(Items from a dataset)

═══

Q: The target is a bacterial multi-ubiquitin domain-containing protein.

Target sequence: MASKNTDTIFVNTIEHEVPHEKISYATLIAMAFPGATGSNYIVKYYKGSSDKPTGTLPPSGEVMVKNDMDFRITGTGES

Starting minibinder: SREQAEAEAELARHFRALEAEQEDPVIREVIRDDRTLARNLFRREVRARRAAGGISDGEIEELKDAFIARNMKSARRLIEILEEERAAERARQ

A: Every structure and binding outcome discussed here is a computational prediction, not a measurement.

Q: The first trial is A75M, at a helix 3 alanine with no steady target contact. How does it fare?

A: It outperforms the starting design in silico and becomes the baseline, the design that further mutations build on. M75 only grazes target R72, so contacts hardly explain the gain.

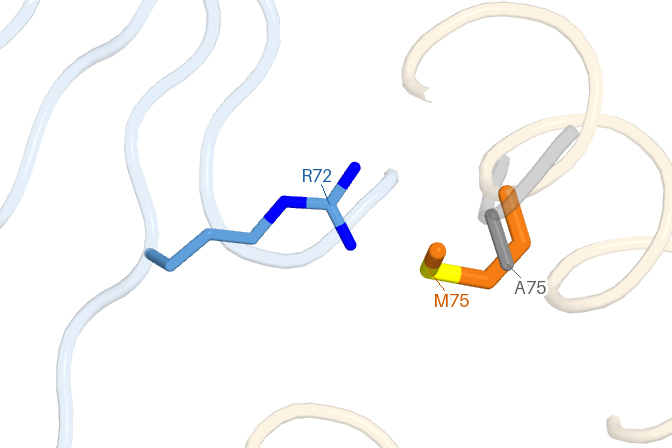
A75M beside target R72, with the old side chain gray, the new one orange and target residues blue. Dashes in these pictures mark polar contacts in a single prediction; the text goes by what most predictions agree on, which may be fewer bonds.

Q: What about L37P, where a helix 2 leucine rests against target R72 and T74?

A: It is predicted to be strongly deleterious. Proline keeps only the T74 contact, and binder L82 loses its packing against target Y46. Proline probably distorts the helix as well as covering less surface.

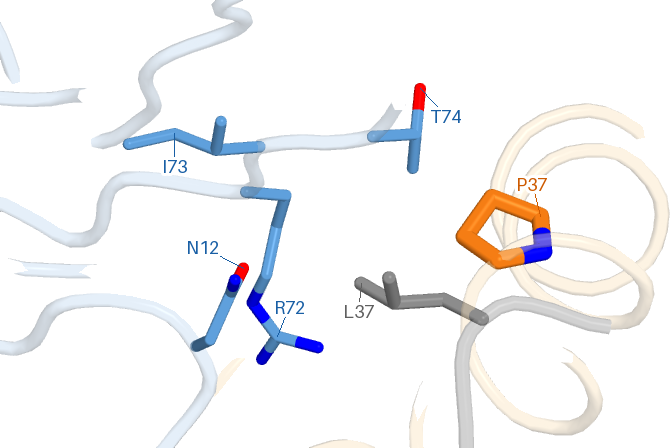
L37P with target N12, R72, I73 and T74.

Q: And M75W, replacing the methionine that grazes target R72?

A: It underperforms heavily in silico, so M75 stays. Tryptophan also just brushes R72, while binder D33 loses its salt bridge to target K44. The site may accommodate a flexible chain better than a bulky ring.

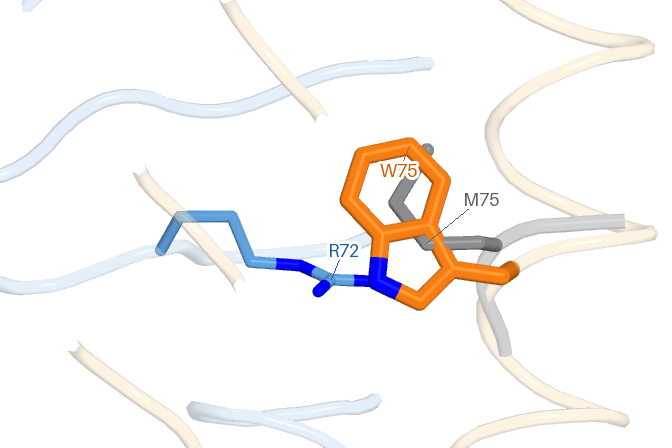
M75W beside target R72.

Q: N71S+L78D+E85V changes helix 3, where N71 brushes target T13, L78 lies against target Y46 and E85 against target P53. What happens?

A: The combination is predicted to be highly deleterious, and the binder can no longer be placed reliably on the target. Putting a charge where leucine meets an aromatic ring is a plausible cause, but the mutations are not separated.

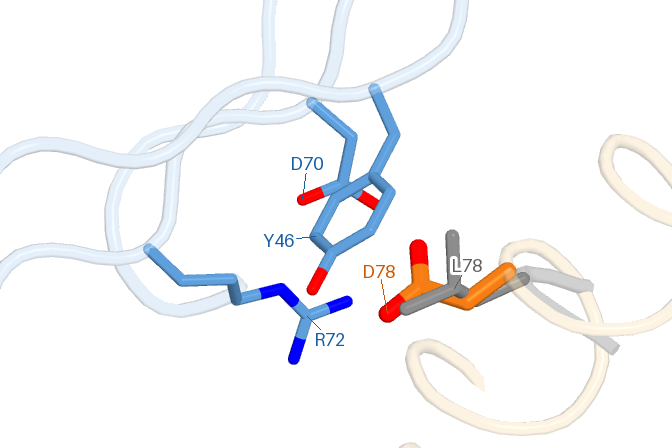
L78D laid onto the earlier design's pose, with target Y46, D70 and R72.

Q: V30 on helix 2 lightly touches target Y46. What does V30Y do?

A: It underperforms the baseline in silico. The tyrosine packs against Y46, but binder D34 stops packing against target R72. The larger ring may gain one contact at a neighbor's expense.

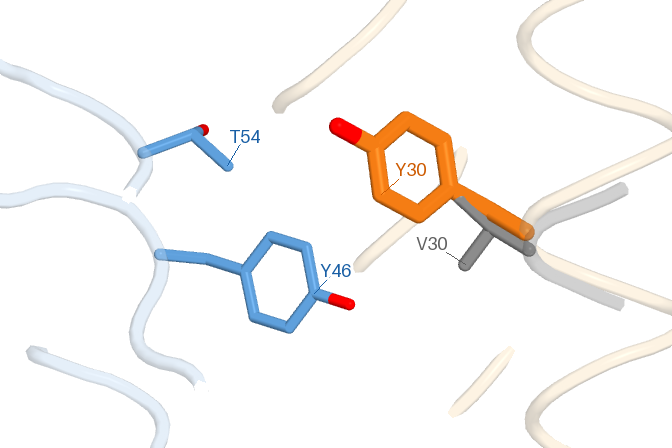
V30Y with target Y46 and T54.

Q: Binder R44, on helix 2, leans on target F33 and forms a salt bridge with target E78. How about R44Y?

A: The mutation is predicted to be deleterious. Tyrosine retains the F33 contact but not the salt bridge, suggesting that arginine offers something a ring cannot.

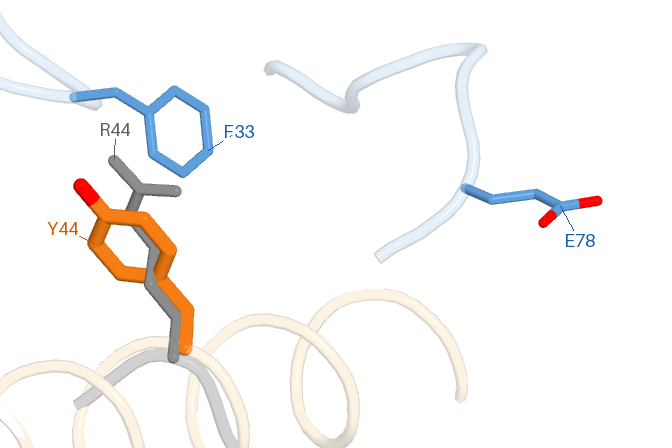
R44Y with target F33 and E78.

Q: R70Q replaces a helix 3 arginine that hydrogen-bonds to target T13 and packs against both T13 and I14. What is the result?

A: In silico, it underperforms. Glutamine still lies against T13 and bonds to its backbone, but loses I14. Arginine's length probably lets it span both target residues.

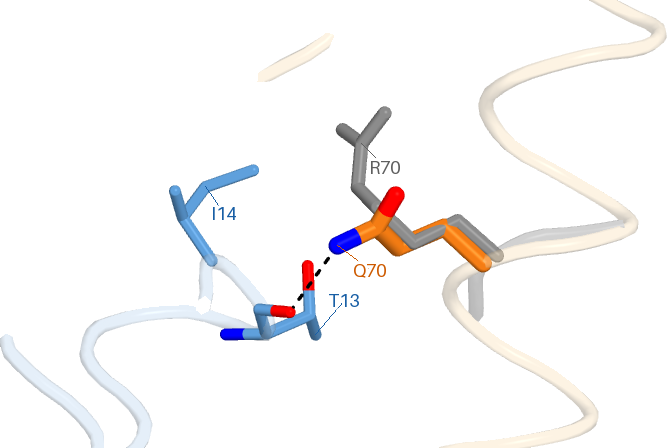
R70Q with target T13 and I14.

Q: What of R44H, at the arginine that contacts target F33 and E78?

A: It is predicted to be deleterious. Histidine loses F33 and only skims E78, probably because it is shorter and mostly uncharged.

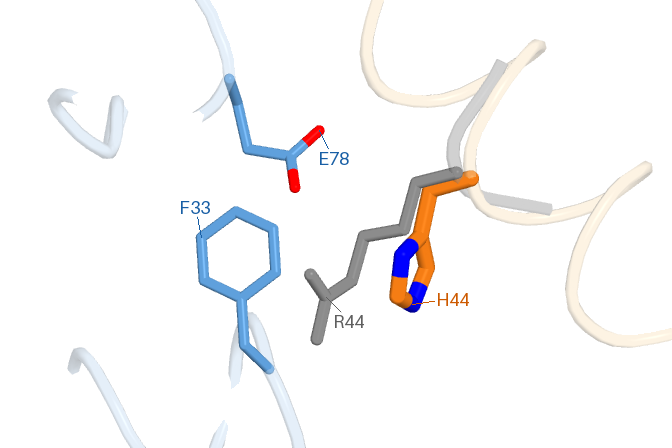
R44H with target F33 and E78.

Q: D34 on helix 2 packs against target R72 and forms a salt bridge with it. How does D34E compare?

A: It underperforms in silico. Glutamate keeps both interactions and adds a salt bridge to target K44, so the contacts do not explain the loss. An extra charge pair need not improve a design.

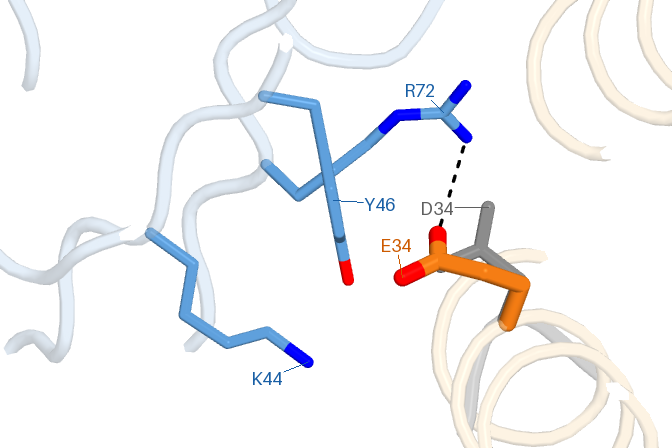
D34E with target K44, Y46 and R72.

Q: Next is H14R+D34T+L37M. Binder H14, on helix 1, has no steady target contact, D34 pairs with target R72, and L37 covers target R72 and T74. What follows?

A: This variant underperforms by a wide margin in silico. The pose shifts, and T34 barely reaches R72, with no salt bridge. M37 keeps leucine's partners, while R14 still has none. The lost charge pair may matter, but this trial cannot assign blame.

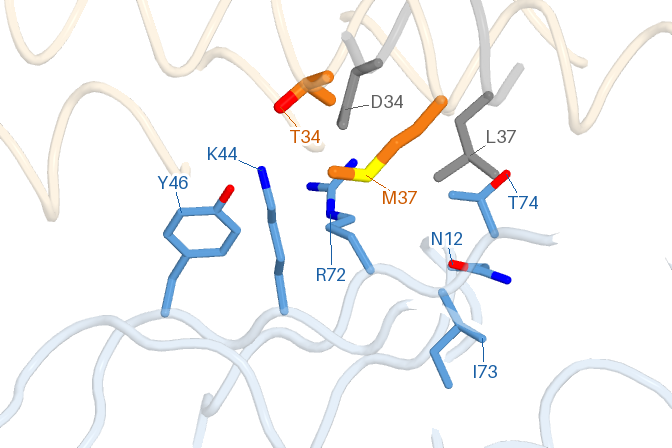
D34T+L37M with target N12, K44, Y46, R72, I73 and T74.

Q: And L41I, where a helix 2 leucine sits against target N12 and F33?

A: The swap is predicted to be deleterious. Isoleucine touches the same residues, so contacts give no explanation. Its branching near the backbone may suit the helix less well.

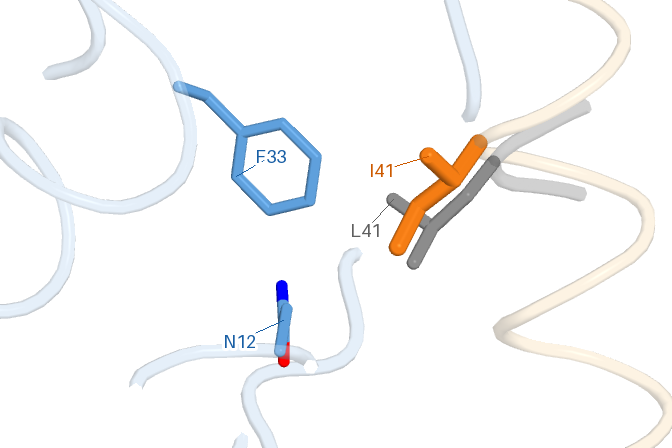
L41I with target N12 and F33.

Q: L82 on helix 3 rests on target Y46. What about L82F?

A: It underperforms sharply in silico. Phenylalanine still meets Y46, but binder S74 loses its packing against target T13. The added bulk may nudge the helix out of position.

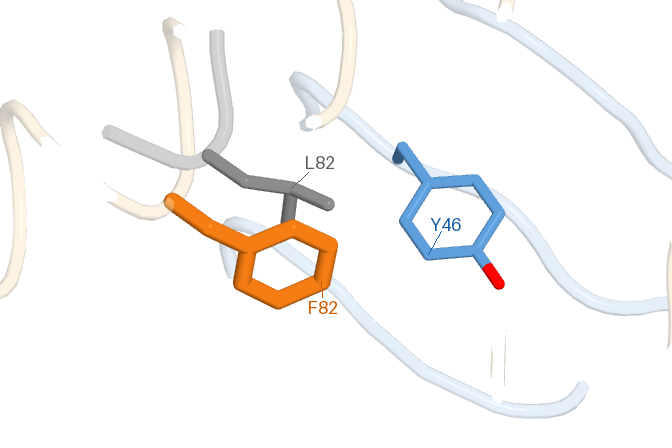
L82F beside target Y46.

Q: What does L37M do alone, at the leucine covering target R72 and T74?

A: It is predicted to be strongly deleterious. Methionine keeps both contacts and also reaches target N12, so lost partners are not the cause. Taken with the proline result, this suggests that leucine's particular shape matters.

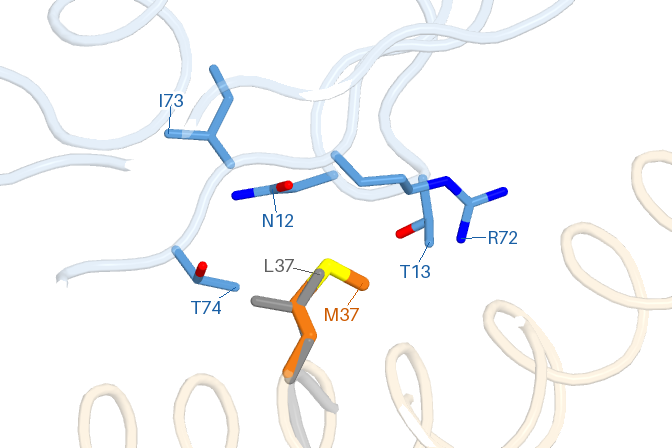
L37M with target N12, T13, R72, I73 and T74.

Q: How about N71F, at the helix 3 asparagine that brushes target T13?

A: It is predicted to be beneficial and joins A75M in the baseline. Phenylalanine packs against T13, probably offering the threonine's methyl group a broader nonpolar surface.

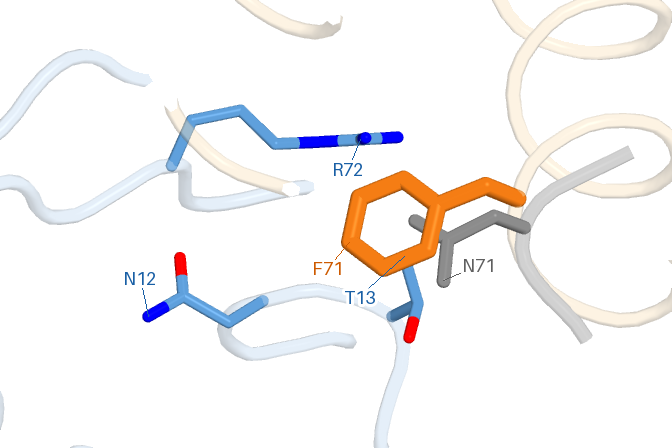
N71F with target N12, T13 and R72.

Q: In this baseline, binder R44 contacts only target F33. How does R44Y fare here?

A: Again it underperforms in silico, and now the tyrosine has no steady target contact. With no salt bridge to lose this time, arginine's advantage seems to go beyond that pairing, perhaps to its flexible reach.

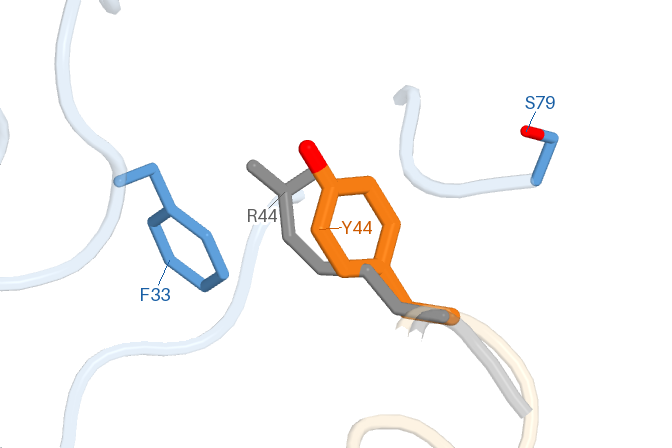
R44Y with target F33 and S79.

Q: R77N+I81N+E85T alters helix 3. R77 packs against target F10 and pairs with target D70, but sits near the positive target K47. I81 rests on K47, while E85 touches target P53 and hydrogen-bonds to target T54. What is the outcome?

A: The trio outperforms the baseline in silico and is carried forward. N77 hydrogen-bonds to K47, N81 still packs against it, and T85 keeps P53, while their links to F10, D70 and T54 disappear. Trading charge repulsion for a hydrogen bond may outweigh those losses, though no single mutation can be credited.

═══

Task brief:
Reproduce the data above exactly, but only from the line containing "A: It underperforms in" through the line containing "Q: What does"; skip the pictures.

Answer:
A: It underperforms in silico. Glutamate keeps both interactions and adds a salt bridge to target K44, so the contacts do not explain the loss. An extra charge pair need not improve a design.

D34E with target K44, Y46 and R72.

Q: Next is H14R+D34T+L37M. Binder H14, on helix 1, has no steady target contact, D34 pairs with target R72, and L37 covers target R72 and T74. What follows?

A: This variant underperforms by a wide margin in silico. The pose shifts, and T34 barely reaches R72, with no salt bridge. M37 keeps leucine's partners, while R14 still has none. The lost charge pair may matter, but this trial cannot assign blame.

D34T+L37M with target N12, K44, Y46, R72, I73 and T74.

Q: And L41I, where a helix 2 leucine sits against target N12 and F33?

A: The swap is predicted to be deleterious. Isoleucine touches the same residues, so contacts give no explanation. Its branching near the backbone may suit the helix less well.

L41I with target N12 and F33.

Q: L82 on helix 3 rests on target Y46. What about L82F?

A: It underperforms sharply in silico. Phenylalanine still meets Y46, but binder S74 loses its packing against target T13. The added bulk may nudge the helix out of position.

L82F beside target Y46.

Q: What does L37M do alone, at the leucine covering target R72 and T74?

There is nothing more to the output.